La visite-surprise de l’ex-président américain Bill Clinton en Corée du Nord, souhaitée par les autorités de Pyongyang, a été l’aboutissement de quatre mois de tractations pour obtenir la libération des deux journalistes américaines emprisonnées dans ce pays.
De hauts responsables américains, sous couvert d’anonymat, ont décrit mardi soir l’intense ballet diplomatique qui a permis d’obtenir la libération de Laura Ling and Euna Lee, arrêtées en mars et condamnées en juin à 12 ans de travaux forcés pour avoir franchi la frontière nord-coréenne sans autorisation.
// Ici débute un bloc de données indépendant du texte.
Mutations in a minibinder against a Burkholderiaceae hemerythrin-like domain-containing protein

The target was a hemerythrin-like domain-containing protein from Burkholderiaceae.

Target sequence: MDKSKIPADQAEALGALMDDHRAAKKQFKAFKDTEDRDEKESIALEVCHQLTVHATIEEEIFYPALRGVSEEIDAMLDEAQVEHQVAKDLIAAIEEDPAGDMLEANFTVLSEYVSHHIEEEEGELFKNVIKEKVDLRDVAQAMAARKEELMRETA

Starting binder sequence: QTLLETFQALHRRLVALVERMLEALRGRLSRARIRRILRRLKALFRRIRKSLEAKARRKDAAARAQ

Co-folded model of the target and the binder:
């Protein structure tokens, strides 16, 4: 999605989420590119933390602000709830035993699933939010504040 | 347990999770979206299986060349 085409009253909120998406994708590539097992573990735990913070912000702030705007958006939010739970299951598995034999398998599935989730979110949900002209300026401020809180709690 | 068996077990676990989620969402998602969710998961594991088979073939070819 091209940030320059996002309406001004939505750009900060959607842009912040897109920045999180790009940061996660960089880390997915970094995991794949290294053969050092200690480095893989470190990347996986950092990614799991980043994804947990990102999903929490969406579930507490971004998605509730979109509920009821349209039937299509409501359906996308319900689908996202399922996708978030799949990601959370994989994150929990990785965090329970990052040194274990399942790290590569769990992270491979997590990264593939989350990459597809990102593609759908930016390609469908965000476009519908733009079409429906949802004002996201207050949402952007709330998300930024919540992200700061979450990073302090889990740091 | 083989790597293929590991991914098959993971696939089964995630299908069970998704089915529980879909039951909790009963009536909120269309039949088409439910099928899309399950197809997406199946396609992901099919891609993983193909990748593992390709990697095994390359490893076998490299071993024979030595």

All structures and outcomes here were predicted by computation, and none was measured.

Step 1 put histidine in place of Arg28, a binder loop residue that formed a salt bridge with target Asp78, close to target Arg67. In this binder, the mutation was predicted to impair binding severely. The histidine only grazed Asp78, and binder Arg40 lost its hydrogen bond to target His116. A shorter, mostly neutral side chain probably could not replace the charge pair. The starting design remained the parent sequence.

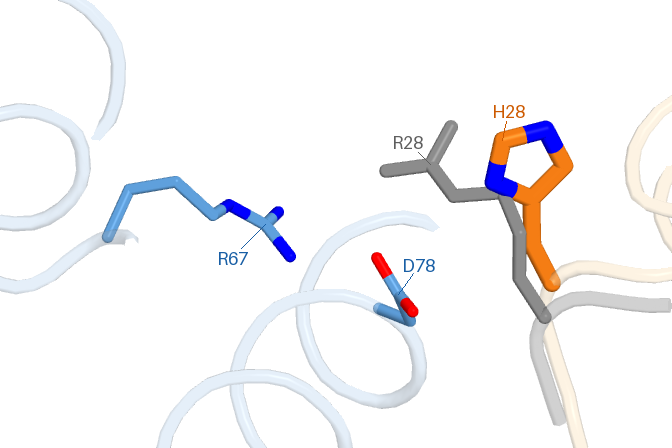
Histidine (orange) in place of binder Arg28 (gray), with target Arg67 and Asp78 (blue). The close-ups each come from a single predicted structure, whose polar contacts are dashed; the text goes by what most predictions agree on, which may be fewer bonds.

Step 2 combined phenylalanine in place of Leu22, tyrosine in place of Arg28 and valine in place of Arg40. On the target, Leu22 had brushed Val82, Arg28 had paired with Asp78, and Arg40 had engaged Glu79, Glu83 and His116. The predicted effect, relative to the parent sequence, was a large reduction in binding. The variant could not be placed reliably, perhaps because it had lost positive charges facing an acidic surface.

La Corée du Nord, en quête de légitimité et de plus en plus isolée sur la scène internationale après son essai nucléaire et ses tirs de missiles, avait spécifiquement demandé à Bill Clinton de faire le déplacement.
L’ex-vice-président Al Gore, l’un des fondateurs de la chaîne de télévision Current TV pour laquelle travaillaient les deux journalistes, a joué également un rôle de relais entre les familles des jeunes femmes et le gouvernement américain.
Bill Clinton a aussi attendu d’avoir l’assurance que son déplacement avait une chance de réussir avant d’accepter la mission, selon ces responsables.
Globe-trotter humanitaire
Pendant son court séjour à Pyongyang, Bill Clinton a eu un entretien d’une heure et quart avec le dirigeant nord-coréen Kim Jong-il, qu’il avait dû affronter pendant ses huit ans à la Maison-Blanche, mais n’avait jamais rencontré.
L’ancien président a dîné ensuite pendant deux heures avec lui, selon les responsables américains, qui ont refusé de préciser si Bill Clinton avait rapporté des informations sur l’un des régimes les plus secrets du monde.
L’administration américaine est particulièrement intéressée par l’état de santé du numéro un nord-coréen, qui aurait été victime d’une attaque l’an dernier et préparerait sa succession, avec, en tête des prétendants, son troisième fils Kim Jong-un.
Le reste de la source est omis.